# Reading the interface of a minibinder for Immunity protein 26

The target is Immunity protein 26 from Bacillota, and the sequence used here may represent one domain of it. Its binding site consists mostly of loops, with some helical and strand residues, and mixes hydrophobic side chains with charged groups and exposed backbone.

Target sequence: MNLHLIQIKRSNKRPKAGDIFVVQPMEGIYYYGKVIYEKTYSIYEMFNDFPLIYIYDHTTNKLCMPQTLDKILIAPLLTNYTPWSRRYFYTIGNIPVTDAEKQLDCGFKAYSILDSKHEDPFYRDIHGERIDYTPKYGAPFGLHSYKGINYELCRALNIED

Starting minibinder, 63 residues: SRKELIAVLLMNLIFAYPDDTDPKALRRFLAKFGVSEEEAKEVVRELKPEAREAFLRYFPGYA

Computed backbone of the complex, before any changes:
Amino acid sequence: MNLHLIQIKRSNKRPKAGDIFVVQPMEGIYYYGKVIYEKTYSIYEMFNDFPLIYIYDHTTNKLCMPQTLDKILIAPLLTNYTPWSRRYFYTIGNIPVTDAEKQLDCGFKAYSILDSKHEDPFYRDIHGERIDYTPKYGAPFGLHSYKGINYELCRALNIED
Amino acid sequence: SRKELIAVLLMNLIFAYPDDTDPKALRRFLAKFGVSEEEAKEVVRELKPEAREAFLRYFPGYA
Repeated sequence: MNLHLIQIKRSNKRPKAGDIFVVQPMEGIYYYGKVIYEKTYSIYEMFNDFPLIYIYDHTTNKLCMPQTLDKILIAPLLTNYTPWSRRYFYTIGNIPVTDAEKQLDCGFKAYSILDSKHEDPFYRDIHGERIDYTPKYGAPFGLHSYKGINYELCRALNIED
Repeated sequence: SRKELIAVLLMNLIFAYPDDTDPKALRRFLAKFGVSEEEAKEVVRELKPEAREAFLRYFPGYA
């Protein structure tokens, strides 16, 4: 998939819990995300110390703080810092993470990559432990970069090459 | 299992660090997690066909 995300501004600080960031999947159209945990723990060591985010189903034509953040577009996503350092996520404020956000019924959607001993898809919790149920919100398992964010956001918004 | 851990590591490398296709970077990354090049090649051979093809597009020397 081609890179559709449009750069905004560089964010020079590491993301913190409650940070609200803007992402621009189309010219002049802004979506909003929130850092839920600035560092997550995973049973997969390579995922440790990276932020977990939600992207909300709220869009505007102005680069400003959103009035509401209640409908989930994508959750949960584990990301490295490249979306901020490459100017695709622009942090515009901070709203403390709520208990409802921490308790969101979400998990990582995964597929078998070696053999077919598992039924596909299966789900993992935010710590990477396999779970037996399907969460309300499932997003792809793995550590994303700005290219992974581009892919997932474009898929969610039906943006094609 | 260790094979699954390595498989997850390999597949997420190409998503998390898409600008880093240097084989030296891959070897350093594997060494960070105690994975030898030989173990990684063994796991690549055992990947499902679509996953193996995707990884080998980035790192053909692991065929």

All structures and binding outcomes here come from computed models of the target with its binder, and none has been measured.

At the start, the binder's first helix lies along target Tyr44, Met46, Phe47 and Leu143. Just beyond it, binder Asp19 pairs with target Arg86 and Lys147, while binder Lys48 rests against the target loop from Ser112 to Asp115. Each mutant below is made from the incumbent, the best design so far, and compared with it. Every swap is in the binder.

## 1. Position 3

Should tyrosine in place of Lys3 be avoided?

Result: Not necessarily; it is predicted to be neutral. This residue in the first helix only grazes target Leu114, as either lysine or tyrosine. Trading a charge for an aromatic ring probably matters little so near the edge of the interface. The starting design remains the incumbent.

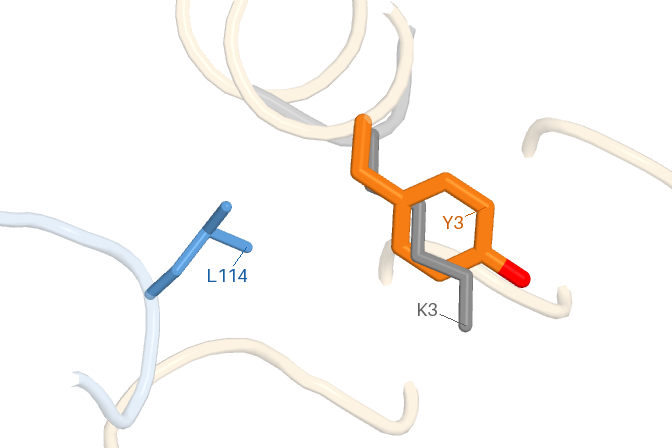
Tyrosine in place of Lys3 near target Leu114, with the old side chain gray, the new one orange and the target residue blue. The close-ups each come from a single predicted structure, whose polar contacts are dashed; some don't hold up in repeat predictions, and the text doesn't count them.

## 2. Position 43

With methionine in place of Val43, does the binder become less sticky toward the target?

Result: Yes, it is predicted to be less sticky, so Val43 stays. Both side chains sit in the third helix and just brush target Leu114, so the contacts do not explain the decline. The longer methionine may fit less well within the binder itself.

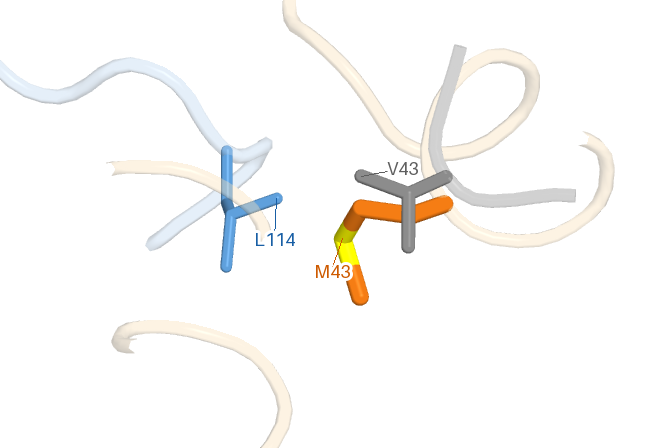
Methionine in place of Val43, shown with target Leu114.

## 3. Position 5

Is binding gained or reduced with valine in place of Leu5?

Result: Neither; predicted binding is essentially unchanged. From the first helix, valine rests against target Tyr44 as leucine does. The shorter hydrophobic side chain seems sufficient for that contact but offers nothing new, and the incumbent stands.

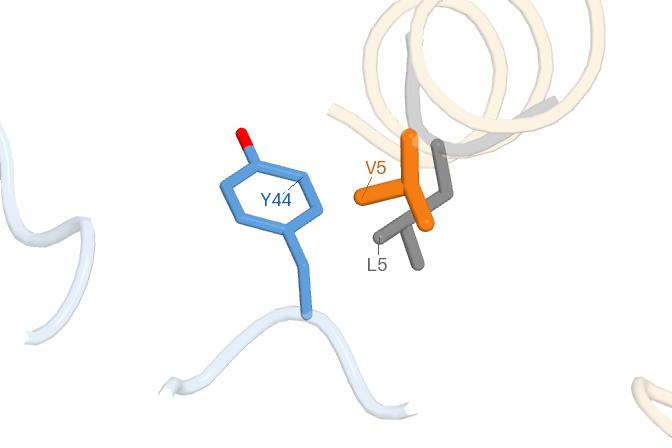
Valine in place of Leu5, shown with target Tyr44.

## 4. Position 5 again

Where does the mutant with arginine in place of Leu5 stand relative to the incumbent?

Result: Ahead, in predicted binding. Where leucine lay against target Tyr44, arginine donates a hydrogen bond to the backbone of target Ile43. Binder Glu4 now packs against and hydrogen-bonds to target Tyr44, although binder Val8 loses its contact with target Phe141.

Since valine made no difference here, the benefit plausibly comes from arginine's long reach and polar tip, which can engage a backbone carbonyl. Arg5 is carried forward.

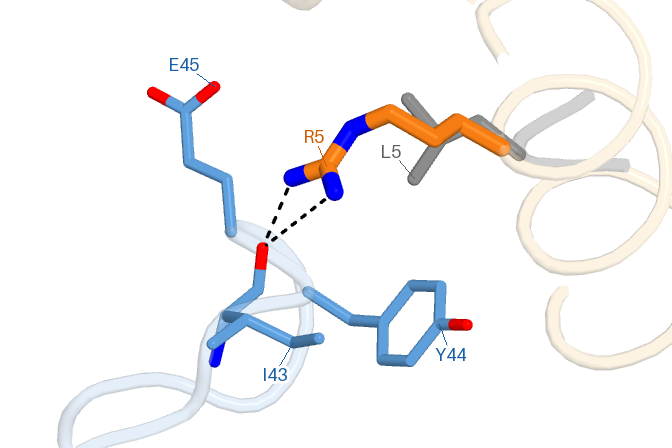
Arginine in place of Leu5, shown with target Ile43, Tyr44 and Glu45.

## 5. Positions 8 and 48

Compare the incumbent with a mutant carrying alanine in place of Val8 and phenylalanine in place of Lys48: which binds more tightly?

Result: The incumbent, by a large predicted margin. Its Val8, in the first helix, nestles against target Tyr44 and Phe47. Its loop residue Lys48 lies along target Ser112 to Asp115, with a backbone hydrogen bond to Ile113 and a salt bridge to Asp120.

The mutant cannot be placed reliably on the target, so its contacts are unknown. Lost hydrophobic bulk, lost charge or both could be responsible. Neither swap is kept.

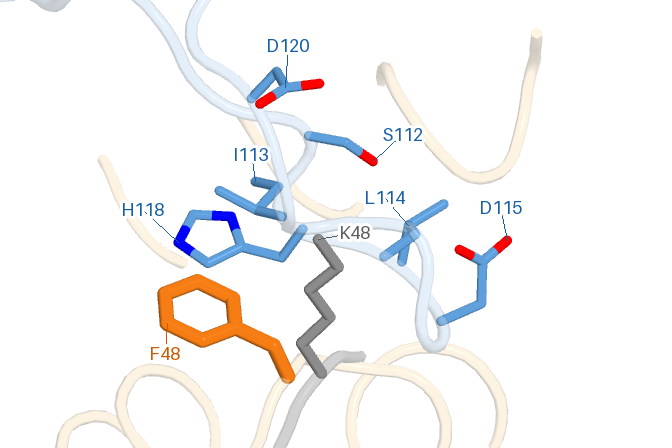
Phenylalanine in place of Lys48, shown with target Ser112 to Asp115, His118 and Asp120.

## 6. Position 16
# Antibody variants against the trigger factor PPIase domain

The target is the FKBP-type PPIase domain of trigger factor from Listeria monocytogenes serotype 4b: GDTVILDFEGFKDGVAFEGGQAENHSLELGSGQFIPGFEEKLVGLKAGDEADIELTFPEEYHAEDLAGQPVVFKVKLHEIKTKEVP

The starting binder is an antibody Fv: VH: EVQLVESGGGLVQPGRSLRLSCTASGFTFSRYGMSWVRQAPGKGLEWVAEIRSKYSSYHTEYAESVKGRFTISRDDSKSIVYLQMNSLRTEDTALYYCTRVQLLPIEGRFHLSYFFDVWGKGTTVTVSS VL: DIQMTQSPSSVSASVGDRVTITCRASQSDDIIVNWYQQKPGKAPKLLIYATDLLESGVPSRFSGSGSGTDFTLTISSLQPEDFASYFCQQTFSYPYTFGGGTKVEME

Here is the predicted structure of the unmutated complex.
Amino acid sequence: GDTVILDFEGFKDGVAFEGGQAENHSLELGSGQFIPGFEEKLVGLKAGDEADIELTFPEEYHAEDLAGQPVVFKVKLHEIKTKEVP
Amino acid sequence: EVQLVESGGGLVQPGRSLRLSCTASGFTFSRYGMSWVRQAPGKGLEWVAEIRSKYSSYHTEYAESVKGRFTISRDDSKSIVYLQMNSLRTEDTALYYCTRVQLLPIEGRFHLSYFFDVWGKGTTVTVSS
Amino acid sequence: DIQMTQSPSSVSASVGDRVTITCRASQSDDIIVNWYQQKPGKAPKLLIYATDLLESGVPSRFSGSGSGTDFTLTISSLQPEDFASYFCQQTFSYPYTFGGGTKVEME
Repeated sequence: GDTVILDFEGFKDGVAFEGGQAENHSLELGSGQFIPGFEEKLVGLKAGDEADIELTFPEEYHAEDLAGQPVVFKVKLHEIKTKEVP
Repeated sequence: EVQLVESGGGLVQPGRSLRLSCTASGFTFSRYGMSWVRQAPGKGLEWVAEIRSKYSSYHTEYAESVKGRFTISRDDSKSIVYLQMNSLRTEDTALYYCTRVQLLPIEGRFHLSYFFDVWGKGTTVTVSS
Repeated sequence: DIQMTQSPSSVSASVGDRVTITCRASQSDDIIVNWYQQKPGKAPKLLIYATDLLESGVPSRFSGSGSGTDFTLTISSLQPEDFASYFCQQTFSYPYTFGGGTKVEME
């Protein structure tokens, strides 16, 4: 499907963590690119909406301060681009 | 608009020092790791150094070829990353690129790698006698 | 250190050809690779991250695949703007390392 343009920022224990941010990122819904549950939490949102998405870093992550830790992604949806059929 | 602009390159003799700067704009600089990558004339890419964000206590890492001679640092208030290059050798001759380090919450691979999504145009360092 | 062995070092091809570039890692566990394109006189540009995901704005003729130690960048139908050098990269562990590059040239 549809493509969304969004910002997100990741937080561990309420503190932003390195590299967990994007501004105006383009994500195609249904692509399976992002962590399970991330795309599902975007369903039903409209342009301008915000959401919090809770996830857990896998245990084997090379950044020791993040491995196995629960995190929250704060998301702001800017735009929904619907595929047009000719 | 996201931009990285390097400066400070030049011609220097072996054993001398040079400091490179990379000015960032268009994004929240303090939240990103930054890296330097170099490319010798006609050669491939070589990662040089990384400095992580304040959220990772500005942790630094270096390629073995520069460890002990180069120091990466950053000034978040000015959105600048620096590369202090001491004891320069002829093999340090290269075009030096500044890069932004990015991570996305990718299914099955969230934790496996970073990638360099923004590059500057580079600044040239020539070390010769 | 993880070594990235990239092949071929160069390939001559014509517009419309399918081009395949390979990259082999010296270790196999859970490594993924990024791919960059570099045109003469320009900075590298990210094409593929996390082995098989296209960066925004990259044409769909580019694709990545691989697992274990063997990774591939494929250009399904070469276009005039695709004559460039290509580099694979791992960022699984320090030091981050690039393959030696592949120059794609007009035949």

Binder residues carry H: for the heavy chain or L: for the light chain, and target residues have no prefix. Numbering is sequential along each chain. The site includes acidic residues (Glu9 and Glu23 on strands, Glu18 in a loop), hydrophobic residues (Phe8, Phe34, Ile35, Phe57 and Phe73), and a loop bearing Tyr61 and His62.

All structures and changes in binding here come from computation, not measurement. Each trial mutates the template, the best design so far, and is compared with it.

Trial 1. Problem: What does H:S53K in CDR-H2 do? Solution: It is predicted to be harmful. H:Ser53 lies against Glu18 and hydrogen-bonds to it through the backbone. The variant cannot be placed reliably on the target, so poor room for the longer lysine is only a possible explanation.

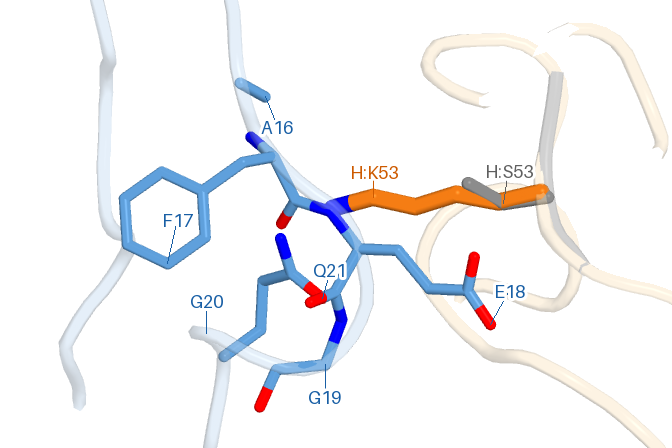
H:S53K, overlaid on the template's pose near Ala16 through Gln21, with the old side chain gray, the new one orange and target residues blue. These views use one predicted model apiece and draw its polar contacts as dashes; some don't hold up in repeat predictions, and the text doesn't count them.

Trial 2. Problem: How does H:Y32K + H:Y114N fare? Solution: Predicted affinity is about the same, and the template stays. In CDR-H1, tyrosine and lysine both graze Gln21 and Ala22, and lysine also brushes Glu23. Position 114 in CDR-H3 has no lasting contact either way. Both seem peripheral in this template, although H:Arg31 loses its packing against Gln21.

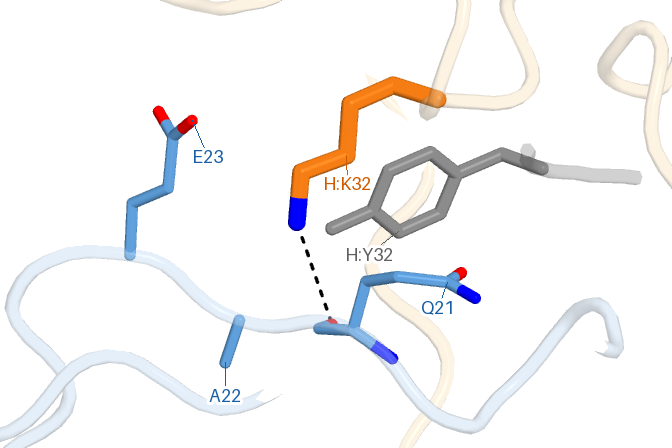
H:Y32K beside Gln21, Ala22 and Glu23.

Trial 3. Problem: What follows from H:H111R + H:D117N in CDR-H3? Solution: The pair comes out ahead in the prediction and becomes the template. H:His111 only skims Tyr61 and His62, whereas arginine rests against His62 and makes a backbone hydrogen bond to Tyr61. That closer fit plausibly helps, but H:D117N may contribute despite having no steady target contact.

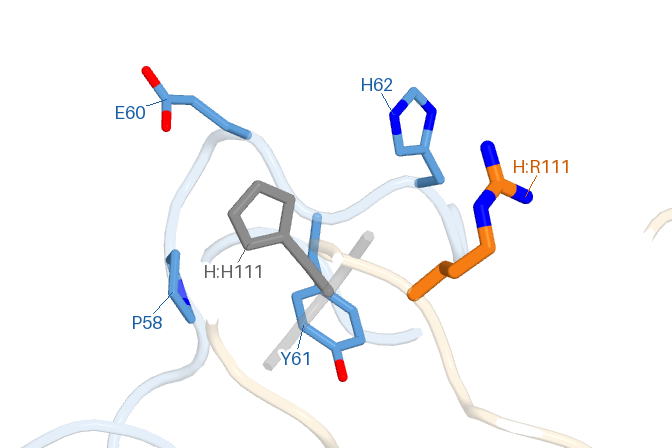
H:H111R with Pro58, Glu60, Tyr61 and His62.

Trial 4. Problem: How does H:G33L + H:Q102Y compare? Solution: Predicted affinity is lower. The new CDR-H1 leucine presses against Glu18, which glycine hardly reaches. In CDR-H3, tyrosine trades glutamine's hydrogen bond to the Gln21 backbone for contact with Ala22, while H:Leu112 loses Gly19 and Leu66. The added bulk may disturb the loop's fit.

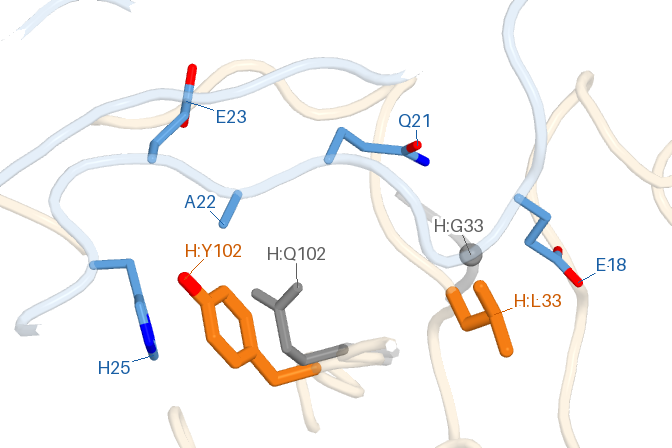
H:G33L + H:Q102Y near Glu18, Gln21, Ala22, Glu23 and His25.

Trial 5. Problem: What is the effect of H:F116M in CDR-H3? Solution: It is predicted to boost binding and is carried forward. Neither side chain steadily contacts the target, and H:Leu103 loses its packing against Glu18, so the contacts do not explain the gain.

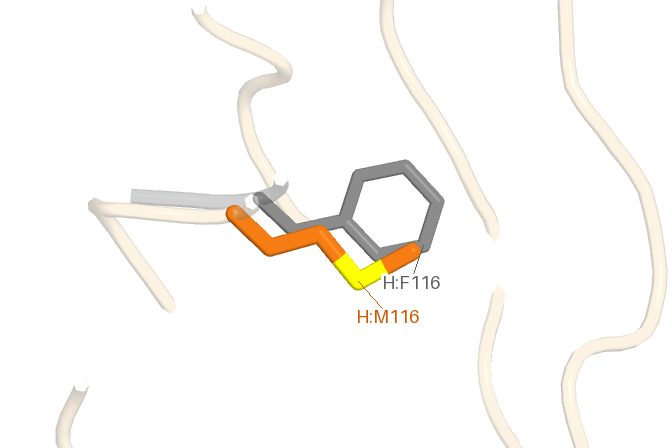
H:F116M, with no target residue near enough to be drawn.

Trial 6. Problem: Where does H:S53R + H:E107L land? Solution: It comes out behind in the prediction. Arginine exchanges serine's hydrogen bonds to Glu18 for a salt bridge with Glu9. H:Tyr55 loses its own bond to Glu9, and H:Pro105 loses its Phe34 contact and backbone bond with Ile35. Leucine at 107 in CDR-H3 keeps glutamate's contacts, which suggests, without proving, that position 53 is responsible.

---*---

■ Your assignment ■
Exactly those lines that run from the start of the listing to the line containing "The target is Immunity" should be output, and no others.

■ Written solution ■
# Reading the interface of a minibinder for Immunity protein 26

The target is Immunity protein 26 from Bacillota, and the sequence used here may represent one domain of it. Its binding site consists mostly of loops, with some helical and strand residues, and mixes hydrophobic side chains with charged groups and exposed backbone.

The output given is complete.